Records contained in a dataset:
::::::

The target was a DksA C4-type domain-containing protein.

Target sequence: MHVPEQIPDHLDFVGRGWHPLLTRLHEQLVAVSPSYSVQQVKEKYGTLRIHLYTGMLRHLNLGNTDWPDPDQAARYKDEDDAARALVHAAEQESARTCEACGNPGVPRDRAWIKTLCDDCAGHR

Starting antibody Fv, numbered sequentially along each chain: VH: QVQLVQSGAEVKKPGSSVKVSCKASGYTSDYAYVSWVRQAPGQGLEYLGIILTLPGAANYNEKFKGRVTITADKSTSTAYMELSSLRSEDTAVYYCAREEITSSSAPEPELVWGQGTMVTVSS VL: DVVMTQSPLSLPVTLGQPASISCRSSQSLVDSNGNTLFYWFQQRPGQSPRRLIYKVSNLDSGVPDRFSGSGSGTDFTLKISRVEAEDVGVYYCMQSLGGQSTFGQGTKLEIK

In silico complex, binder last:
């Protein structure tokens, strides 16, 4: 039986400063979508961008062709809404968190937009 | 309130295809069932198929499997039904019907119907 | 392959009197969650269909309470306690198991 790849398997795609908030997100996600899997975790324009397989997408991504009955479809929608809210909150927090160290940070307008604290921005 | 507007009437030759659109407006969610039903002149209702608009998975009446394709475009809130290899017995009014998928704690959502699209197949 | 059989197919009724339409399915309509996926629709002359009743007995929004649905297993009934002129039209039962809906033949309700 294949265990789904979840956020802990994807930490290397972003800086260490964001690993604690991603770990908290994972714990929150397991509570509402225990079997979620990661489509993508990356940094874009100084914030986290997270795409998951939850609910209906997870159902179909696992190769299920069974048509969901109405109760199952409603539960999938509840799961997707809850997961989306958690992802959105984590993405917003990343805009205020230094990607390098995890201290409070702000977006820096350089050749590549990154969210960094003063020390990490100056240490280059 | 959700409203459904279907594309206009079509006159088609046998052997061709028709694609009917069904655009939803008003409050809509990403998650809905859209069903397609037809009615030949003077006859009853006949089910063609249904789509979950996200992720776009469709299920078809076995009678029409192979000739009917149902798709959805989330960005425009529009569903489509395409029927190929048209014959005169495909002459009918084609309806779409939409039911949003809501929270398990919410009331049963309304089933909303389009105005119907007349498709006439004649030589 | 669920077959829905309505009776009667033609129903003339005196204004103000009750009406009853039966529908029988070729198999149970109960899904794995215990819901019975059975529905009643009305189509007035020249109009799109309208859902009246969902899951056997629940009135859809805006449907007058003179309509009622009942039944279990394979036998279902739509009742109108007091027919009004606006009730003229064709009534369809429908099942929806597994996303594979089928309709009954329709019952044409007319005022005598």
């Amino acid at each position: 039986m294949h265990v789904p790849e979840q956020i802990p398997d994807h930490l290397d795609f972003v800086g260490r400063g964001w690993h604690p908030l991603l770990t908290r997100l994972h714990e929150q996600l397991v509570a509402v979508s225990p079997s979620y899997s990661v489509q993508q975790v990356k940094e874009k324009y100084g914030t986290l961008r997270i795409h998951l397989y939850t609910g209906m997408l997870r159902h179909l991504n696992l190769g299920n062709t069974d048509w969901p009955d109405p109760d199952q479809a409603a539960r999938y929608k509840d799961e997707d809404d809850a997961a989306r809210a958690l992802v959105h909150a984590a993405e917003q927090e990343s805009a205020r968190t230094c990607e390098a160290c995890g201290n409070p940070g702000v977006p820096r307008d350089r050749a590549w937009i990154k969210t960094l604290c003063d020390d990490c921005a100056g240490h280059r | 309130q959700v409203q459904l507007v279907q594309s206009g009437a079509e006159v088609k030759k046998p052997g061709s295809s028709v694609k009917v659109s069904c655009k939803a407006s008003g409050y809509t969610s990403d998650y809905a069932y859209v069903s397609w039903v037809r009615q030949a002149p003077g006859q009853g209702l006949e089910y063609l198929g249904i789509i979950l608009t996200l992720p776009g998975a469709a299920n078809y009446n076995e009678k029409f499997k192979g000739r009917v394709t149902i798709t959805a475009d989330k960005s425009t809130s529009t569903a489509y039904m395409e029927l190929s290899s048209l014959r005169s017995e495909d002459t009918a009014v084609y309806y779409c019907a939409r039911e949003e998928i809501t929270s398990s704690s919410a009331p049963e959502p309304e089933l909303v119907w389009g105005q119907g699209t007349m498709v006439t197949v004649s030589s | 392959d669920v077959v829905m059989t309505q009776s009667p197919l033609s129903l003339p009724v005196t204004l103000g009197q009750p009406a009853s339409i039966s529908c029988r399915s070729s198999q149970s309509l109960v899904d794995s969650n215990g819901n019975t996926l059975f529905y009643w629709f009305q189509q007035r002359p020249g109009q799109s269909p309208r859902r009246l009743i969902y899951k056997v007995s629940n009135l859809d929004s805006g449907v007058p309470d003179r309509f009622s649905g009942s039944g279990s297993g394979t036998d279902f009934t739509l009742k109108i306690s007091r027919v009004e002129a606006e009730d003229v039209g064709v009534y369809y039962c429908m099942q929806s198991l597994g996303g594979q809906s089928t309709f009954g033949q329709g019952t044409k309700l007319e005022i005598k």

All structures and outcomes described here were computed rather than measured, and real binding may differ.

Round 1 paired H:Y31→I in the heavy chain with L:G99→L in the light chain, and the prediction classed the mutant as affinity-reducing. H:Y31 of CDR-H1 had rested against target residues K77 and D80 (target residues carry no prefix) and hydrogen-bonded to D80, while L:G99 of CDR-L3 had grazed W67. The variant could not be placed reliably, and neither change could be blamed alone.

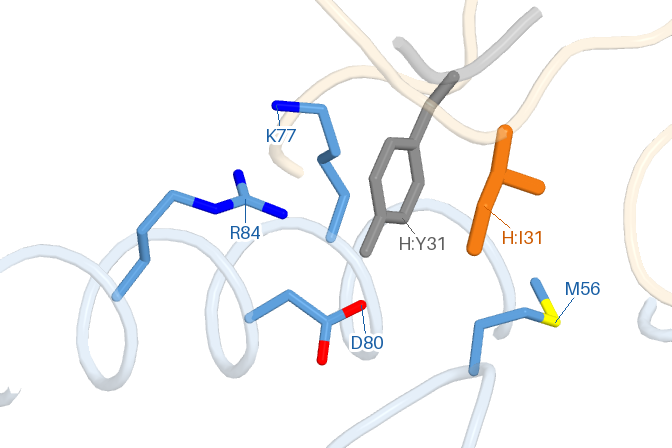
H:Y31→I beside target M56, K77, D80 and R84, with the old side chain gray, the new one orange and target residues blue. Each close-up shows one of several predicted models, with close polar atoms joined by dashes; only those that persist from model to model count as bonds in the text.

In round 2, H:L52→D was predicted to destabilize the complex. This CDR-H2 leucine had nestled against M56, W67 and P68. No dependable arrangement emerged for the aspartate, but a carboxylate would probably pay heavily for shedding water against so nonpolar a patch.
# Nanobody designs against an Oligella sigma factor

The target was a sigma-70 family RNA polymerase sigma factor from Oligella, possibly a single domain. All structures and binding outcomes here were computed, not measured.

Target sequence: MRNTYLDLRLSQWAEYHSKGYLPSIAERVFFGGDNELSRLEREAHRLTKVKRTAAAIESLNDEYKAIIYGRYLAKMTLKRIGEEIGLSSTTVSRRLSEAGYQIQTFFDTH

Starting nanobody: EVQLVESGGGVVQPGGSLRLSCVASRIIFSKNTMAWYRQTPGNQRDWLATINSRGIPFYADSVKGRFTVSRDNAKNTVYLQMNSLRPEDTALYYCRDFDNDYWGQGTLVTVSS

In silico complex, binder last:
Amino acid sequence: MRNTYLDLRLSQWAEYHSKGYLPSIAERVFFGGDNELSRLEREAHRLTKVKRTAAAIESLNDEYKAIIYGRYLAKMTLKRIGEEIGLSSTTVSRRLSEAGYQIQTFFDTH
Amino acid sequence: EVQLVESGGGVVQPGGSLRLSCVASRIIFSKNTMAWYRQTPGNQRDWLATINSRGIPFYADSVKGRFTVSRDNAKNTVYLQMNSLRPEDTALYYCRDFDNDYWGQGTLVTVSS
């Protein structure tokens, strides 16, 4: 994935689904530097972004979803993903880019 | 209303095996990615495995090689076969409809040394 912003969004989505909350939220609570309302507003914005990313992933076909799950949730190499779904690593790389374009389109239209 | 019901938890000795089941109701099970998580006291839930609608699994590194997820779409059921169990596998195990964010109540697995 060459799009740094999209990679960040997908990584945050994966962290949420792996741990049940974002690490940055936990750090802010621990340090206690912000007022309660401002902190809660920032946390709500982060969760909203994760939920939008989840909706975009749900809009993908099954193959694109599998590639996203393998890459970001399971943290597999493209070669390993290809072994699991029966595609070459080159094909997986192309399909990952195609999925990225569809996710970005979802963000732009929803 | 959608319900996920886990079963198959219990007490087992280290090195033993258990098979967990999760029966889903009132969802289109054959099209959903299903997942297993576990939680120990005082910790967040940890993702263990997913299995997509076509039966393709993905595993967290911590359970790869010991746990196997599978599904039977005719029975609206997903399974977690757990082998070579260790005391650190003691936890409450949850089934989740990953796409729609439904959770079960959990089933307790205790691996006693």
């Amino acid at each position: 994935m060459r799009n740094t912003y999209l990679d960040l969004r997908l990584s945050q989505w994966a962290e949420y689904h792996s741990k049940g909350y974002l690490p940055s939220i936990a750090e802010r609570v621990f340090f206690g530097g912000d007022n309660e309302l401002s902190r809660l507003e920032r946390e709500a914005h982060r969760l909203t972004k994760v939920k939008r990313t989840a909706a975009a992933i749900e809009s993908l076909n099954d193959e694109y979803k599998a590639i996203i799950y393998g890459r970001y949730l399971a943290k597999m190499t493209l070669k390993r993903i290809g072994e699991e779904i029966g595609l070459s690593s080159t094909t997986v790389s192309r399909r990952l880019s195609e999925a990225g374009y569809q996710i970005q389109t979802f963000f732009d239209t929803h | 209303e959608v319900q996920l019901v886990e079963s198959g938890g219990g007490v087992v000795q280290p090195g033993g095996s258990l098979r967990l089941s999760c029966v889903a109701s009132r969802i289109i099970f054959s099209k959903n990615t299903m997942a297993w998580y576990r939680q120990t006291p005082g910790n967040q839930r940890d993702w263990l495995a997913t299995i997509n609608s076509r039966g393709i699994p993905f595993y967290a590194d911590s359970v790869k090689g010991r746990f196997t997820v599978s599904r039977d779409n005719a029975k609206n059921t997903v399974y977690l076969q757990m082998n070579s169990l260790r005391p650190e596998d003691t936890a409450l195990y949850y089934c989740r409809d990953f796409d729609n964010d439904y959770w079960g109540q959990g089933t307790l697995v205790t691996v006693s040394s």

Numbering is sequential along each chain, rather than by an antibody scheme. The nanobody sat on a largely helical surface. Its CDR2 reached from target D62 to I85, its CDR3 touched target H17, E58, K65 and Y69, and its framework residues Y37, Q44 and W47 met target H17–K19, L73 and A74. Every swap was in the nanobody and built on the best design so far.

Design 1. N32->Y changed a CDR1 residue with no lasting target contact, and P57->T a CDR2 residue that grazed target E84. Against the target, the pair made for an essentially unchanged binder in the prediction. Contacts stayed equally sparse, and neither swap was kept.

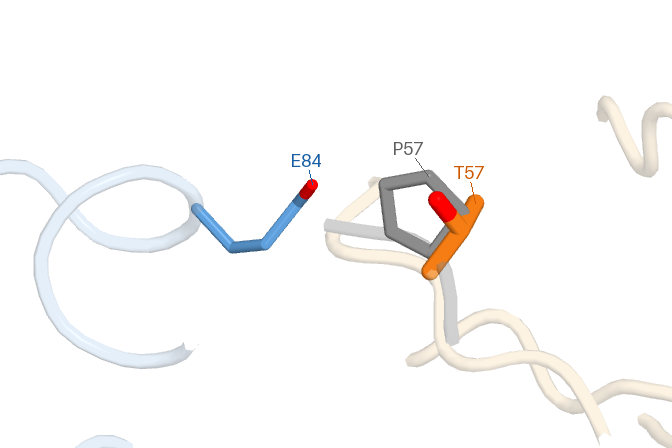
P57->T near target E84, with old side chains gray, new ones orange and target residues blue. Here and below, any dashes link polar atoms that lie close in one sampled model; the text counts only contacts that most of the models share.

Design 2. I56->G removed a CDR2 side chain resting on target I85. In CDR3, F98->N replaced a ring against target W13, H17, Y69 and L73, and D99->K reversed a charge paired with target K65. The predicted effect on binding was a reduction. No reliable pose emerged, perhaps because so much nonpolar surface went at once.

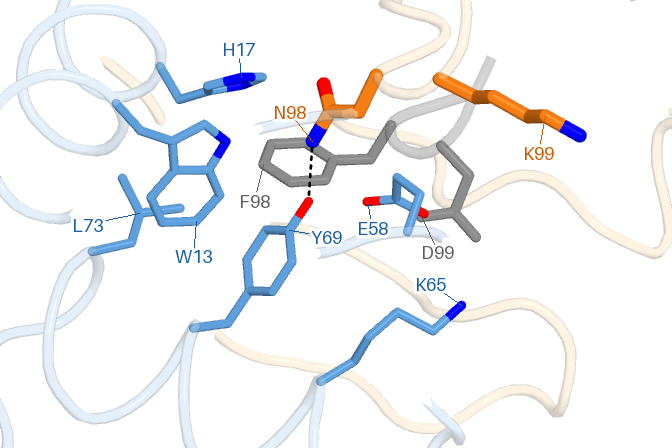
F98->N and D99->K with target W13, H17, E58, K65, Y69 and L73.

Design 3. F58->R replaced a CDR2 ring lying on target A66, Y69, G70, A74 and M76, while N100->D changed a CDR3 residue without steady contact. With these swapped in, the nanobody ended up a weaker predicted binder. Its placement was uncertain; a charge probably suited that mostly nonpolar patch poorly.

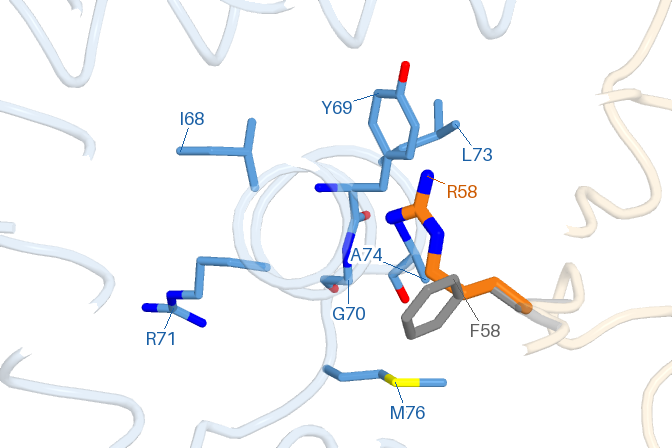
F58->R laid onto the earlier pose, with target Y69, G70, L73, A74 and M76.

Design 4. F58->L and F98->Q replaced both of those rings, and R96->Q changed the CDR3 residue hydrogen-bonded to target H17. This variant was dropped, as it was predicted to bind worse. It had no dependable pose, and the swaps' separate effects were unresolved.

::::::

REQUIRED WORK: Wherever a line in the data above contains the word "measured", copy that line.

TASK ANSWER:
All structures and outcomes described here were computed rather than measured, and real binding may differ.
The target was a sigma-70 family RNA polymerase sigma factor from Oligella, possibly a single domain. All structures and binding outcomes here were computed, not measured.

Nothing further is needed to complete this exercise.